The Japanese government raised its assessment of the economy for the first time in three years on signs the worst of the recession may be over.
“While the economy is in a difficult situation,” the pace of deterioration has “become moderate,” the Cabinet Office said in its monthly report released in Tokyo today, the first upgrade since February 2006. The government last month said the economy is “worsening rapidly while in a severe situation.”
The Bank of Japan also raised its assessment last week and Governor Masaaki Shirakawa today predicted the economy will resume growing this quarter after shrinking at a record pace in the first three months of the year. The government said it was more optimistic about exports and industrial production after companies said they plan to increase output to replenish stockpiles.

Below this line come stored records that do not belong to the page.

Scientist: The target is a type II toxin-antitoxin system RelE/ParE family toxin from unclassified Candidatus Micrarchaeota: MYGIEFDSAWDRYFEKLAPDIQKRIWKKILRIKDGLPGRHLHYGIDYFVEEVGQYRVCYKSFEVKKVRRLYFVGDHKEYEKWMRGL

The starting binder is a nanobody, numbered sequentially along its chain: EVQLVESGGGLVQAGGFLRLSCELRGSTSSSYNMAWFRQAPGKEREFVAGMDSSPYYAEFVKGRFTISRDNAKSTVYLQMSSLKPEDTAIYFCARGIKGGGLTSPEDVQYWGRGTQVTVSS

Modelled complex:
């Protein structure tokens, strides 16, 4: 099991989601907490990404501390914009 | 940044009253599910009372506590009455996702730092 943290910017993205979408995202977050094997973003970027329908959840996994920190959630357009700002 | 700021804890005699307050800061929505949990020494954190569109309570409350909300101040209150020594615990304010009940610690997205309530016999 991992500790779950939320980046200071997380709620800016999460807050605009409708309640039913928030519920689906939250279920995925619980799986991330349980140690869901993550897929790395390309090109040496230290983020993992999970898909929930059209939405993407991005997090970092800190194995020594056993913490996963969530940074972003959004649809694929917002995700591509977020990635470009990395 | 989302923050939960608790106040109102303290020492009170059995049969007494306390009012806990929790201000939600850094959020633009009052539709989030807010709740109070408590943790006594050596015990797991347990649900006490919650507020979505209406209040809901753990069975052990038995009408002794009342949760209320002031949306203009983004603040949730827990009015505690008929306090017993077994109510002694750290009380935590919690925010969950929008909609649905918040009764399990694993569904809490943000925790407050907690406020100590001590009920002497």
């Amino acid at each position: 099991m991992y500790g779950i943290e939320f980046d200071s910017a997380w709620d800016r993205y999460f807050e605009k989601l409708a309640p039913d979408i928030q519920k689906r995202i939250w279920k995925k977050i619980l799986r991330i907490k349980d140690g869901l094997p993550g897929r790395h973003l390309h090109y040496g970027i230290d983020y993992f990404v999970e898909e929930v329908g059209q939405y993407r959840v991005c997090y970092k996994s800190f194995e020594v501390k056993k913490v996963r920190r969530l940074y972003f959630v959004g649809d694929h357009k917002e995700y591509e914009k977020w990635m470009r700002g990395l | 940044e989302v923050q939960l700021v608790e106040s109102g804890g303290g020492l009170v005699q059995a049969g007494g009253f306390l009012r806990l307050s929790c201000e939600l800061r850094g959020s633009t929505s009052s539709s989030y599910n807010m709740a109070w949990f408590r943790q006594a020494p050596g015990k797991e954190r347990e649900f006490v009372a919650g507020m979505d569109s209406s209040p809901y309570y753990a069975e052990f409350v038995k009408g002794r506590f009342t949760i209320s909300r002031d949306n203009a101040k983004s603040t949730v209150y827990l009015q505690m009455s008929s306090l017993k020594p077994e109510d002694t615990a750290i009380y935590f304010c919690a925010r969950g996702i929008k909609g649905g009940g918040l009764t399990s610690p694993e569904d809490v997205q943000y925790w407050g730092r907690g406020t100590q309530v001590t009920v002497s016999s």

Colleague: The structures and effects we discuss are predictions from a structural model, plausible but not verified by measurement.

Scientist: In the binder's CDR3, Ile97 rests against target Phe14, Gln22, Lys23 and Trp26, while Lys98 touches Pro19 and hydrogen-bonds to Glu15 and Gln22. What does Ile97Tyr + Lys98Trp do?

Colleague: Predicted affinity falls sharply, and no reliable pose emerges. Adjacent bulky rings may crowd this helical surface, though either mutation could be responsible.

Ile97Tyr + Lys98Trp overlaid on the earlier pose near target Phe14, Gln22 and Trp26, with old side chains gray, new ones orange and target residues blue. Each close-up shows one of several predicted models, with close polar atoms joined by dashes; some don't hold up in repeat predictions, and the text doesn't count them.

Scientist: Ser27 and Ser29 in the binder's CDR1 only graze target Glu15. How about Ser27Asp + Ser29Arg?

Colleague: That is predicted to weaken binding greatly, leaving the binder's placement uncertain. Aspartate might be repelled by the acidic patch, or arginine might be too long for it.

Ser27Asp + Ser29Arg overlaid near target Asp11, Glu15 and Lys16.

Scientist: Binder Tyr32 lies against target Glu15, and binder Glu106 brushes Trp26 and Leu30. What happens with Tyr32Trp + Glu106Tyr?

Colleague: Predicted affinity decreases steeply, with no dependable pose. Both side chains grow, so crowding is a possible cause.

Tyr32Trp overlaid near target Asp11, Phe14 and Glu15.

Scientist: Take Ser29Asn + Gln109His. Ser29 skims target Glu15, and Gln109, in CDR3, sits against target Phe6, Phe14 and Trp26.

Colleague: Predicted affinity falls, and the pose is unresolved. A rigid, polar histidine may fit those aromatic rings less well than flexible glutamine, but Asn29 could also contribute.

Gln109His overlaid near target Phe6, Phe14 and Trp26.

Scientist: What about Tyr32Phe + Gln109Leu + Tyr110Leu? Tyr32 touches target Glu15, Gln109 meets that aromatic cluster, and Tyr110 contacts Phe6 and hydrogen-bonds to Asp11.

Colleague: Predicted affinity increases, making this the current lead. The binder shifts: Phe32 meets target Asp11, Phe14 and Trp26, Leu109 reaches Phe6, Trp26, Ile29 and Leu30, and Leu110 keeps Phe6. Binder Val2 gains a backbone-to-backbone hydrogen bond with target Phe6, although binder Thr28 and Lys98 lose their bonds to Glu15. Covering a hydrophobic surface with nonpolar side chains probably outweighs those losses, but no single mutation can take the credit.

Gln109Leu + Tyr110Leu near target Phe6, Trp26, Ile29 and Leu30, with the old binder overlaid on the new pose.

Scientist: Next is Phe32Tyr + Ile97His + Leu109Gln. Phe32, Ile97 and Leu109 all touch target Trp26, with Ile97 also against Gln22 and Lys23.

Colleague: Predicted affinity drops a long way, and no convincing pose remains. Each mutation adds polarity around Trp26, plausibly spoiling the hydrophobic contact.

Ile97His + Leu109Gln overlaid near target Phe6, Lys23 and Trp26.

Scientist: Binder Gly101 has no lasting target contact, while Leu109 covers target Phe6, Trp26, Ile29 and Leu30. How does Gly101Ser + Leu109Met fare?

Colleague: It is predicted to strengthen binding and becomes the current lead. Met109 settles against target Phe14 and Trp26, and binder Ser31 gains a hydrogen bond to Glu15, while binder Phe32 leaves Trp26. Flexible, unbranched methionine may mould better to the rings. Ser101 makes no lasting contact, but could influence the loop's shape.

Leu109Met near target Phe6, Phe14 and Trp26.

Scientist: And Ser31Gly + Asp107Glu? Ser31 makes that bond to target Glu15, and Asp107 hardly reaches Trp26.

“We don’t expect the economy to keep deteriorating at the pace already seen,” said Fumihira Nishizaki, director of macroeconomic analysis at the Cabinet Office. “The economy will be supported by some improvement in overseas demand, inventory adjustments and stimulus packages.”
The Nikkei 225 Stock Average has risen more than 30 percent since it fell to a 26-year low on March 10 freecreditreport. Sentiment among households and merchants improved for a fourth month in April.

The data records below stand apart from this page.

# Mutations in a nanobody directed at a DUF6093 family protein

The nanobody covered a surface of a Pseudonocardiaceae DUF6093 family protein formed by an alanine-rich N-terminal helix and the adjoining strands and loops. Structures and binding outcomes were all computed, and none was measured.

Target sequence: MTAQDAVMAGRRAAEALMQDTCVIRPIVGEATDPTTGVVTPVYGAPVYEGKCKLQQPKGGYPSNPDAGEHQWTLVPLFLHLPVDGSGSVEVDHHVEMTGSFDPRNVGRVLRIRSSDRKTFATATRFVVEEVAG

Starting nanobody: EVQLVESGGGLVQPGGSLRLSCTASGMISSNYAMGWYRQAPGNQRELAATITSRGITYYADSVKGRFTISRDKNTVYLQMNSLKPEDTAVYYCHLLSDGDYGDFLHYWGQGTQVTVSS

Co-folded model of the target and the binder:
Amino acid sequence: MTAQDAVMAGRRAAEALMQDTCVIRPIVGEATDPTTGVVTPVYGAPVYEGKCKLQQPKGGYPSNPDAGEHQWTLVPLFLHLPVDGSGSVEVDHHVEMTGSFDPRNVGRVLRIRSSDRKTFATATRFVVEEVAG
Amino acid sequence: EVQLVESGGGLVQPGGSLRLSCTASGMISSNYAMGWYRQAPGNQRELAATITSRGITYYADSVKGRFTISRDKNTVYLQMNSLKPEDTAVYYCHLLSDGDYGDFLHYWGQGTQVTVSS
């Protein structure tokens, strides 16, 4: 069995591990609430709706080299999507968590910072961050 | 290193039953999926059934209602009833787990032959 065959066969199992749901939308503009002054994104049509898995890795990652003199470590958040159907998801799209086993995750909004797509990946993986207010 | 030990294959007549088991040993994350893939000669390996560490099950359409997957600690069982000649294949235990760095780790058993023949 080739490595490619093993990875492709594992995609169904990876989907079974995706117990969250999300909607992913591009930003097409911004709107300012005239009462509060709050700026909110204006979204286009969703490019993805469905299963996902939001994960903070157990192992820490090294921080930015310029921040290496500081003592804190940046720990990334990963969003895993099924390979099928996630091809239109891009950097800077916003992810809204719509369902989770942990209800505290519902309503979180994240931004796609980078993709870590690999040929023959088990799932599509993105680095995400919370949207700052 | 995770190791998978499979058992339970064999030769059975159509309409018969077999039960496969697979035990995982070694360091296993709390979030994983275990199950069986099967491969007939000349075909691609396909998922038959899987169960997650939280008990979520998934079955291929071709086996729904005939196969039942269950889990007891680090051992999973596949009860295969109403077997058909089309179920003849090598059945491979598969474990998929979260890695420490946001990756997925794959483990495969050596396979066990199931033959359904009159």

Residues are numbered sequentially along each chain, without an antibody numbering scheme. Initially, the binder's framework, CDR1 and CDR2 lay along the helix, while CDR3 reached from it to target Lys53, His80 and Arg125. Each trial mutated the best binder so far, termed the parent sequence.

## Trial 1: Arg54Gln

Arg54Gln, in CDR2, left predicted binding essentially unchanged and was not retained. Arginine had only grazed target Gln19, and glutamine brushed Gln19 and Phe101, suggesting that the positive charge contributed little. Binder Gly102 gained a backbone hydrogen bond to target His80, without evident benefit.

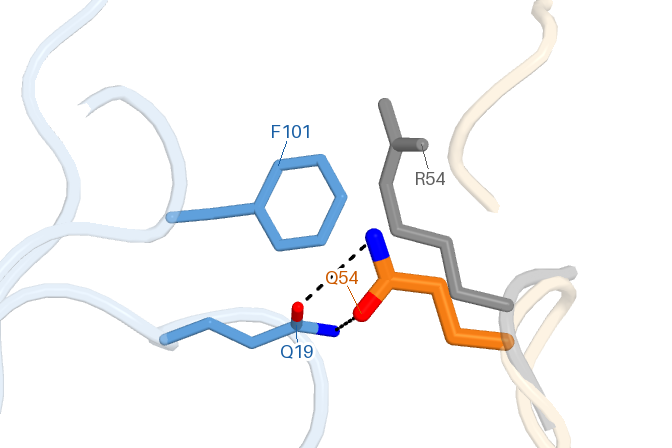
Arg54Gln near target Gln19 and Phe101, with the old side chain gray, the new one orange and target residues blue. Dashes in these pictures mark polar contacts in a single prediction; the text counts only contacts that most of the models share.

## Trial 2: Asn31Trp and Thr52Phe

The export slump probably eased and production rose for a second month in April, economists surveyed by Bloomberg expect reports to show this week.
Still, the government said it isn’t expecting a full- fledged recovery because unemployment is rising.
“The employment situation is severe and worsening rapidly,” the government said in today’s report, downgrading its assessment for labor conditions.
The jobless rate surged to 4.8 percent in April from 4.4 percent, the biggest gain since 1967, and economists expect a report this week to show that unemployment climbed to a five- year high in April.
“The downward pressure on the labor market will continue to be a downside risk,” Nishizaki said. “The economy is likely to remain in a severe state.”